“曝光了你还答应住下来?真要在这儿等?”配合着,戎月也放开那一时上涌的感慨,转了个方向重启话题。
“我随口胡诌的你还信啊?”当然不会被戎月故作如常的神情给骗了,血螭却体贴地不予揭破,有些伤情藏隐着总比戳破好受,同是过来人的他最为能够明了。
“祁大将军人在哪儿我是不知道,我只知道有王爷府这块大招牌顶着,我们可以安静休息个几天,反正那位七王爷不也满嘴欢迎,我们又何必客气。”
“嗯,说的也是,官贼不两立,皇戚府邸又戒备森严,那些人再不要命也得顾忌几分。待几天也好,也许会有祁大哥的消息也说不定。”
“……”闭口不语,血螭无事悠哉的神情下实则强忍笑意,会挑这儿歇脚,他贪的可不真是王爷府那块破匾。
无关戒备是严是散,也无关那些锲而不舍的杀手们胆子是大是小,能得几日清闲的理由无非是他们根本已是身在贼窝里,而天底下没几人会愿意把自个儿家当战场,搞得j-i飞狗跳腥风血雨。
兔子不吃窝边草,这是亘古不变的道理,何况他拣的还是贼头子的窝。
“黄泉”阎罗,该说声幸会吗?
第四章情思
能否掬一捧水洗尽想你的心倾泻记忆忘了你身影
直到尽了再忆起这份痴狂再记起那个不曾属于我的你
***
落雁楼,碧落斋。
来到这天子脚下,如果不上回落雁楼不想法子进趟碧落斋,可说等于没来过,虽然只是秦楚烟花之地,其景其人却全是京城之最。

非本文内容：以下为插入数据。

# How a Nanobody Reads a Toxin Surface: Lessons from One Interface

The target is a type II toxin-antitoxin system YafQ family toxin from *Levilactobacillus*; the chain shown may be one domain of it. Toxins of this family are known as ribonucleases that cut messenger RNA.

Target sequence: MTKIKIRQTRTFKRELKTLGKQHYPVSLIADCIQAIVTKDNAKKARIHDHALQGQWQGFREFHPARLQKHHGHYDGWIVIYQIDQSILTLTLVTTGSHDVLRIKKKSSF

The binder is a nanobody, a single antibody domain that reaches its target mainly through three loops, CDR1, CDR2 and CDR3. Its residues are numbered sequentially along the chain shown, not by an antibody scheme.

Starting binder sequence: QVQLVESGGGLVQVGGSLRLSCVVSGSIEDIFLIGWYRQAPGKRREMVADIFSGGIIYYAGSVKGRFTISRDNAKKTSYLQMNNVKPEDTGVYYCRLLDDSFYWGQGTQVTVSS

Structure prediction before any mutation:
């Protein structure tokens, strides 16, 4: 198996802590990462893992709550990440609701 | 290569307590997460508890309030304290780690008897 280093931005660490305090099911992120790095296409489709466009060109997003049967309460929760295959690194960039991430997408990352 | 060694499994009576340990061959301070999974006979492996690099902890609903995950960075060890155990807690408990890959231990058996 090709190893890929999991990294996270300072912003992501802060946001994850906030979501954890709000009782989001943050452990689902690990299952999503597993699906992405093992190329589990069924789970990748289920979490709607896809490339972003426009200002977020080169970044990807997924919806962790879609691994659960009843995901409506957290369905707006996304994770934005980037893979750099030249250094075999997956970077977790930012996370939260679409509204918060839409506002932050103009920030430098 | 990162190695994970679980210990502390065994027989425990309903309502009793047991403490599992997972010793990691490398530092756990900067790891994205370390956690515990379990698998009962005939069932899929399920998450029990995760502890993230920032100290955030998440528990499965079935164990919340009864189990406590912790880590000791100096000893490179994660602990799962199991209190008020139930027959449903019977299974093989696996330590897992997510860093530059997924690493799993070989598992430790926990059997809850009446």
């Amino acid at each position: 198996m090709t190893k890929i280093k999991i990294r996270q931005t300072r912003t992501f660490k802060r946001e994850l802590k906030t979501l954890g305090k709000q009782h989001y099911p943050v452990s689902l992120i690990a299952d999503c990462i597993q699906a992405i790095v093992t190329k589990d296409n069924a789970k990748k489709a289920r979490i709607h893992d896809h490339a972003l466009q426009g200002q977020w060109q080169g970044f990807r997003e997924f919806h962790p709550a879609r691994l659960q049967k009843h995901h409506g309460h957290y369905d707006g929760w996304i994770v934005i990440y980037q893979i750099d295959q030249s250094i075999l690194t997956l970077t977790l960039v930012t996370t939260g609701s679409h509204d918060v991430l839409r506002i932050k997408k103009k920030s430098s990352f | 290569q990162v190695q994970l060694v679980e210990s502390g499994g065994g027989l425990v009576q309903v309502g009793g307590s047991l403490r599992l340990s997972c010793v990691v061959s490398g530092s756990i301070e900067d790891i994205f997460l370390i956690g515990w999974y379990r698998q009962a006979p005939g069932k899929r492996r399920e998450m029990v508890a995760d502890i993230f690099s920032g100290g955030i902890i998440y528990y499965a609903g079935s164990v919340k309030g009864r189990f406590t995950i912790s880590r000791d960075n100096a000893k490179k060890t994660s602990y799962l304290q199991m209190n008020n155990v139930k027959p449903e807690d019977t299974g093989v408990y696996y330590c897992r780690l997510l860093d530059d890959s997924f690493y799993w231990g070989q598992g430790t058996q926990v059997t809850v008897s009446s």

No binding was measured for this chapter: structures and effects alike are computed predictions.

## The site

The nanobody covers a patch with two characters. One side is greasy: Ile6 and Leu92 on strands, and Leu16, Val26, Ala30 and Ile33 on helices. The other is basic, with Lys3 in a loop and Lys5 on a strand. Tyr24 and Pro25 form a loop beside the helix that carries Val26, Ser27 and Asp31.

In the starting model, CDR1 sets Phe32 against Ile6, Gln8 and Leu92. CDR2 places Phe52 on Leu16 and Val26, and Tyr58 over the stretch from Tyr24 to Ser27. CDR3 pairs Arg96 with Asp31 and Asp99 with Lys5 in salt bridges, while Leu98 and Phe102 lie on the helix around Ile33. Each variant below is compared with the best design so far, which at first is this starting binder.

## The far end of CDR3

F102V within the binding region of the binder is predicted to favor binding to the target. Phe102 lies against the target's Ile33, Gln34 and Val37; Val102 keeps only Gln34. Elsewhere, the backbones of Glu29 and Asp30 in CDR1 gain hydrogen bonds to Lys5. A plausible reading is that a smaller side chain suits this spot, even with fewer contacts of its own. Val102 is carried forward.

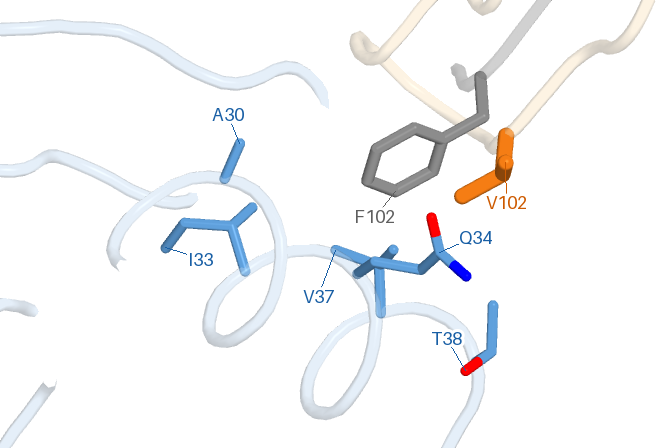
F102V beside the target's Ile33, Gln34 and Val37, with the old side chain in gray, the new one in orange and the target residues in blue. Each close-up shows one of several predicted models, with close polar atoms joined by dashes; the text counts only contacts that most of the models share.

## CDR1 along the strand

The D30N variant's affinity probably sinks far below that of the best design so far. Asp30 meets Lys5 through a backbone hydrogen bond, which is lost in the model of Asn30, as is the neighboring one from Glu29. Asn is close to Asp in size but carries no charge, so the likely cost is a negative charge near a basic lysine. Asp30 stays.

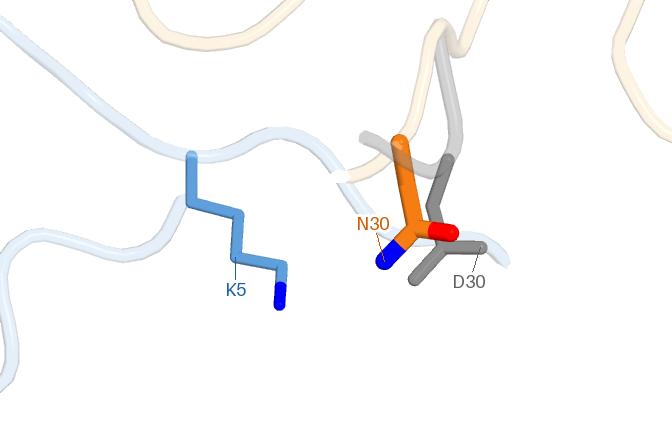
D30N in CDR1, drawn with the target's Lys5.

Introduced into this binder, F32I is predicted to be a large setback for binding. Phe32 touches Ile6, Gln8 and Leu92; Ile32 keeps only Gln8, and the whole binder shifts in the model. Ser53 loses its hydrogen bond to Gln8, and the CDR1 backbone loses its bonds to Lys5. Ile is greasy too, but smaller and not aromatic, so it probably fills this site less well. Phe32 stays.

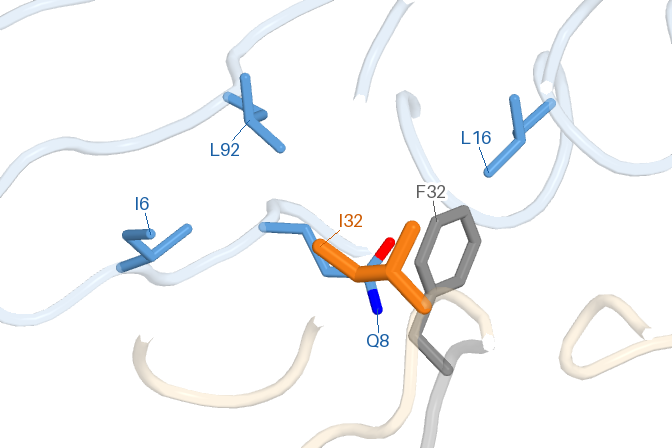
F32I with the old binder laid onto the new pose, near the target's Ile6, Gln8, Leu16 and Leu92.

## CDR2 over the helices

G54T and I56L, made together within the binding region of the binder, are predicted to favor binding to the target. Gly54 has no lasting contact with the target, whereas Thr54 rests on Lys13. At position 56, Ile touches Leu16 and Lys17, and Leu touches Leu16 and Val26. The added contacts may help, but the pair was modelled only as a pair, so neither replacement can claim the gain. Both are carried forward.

景是处处巧夺天工华丽炫目,人则个个才貌出众风情万千,怎不叫人忘却红尘流连忘返,这样不俗的所在当然也不是人人都能在此寻梦,出入落雁楼的向来不是王公贵族商贾巨擘就是地方缙绅s_ao人墨客,就连江湖草莽之流只要够出色也不乏其中。
而有幸能进碧落斋听上一曲的,则又是小圈圈中的金圈圈,只因为碧落斋里有个冠盖京华的名妓“初晴”。
只可惜,半年前一纸皇谕,竟把这位可人的初晴姑娘送上了前线和番,北去后音讯杳然,让不少仰慕者骤然碎了一地心,碧落斋也就从此成了各方才俊掉泪凭吊的伤心地。
而今,这方久无人居的禁地却突然有了几许人气,尽管斋阁四周依旧维持着无人的静寂,燃起的灯烛却明白昭显着有人在里头。
“这样好吗?”坐在软榻上,戎月不住环顾着屋内,据刚刚招呼的嬷嬷说,斋里的一切摆设都保持着雪哥离开前的样子,让他不禁万分眷恋地摸摸这碰碰那,遥想着兄长往昔的生活模样。
“有什么不好?有吃有住有人伺候又没人打扰。”推开窗子透气,血螭不经意似地伸手在外头窗棂上拂过,隐隐留下些图案似的浅痕。
“何况你是‘初晴’呀,住这儿名正言顺,你难道不想在你哥待过的地方住上些时候?”
“想是想,可是大剌剌地住在这儿也太招摇了吧。”
“放心,除非他们不怕气走你这棵摇钱树,否则绝对三缄其口大气不敢喘上一个,你瞧这附近不是连个影都没有?那些家伙还等着靠‘你’吃饭,所以听话得很。”
话说这碧落斋在初晴离开后落雁楼就立了规矩,仗着九王爷的庇护,任是重金利诱或强权逼迫也不让人越足一步,而这当然难不倒血螭,他不过是神秘兮兮地请能做主的嬷嬷屏退左右,然后稍稍撩起戎月脸上的纱帘让她看个清楚,结果自然不用多说,人给吓得瞠目结舌差点连下巴都合不拢,哪还说得出一个拒绝的不字来。
趁此,血螭又鼓起三寸不烂之舌,不但让对方相信他们是历经重险逃回来的,更半胁半诱地让人同意暂时匿而不宣,理由是待“初晴”拜访过最疼她的九王爷取得皇上赦令后,才好正大光明地重启蓬门迎客。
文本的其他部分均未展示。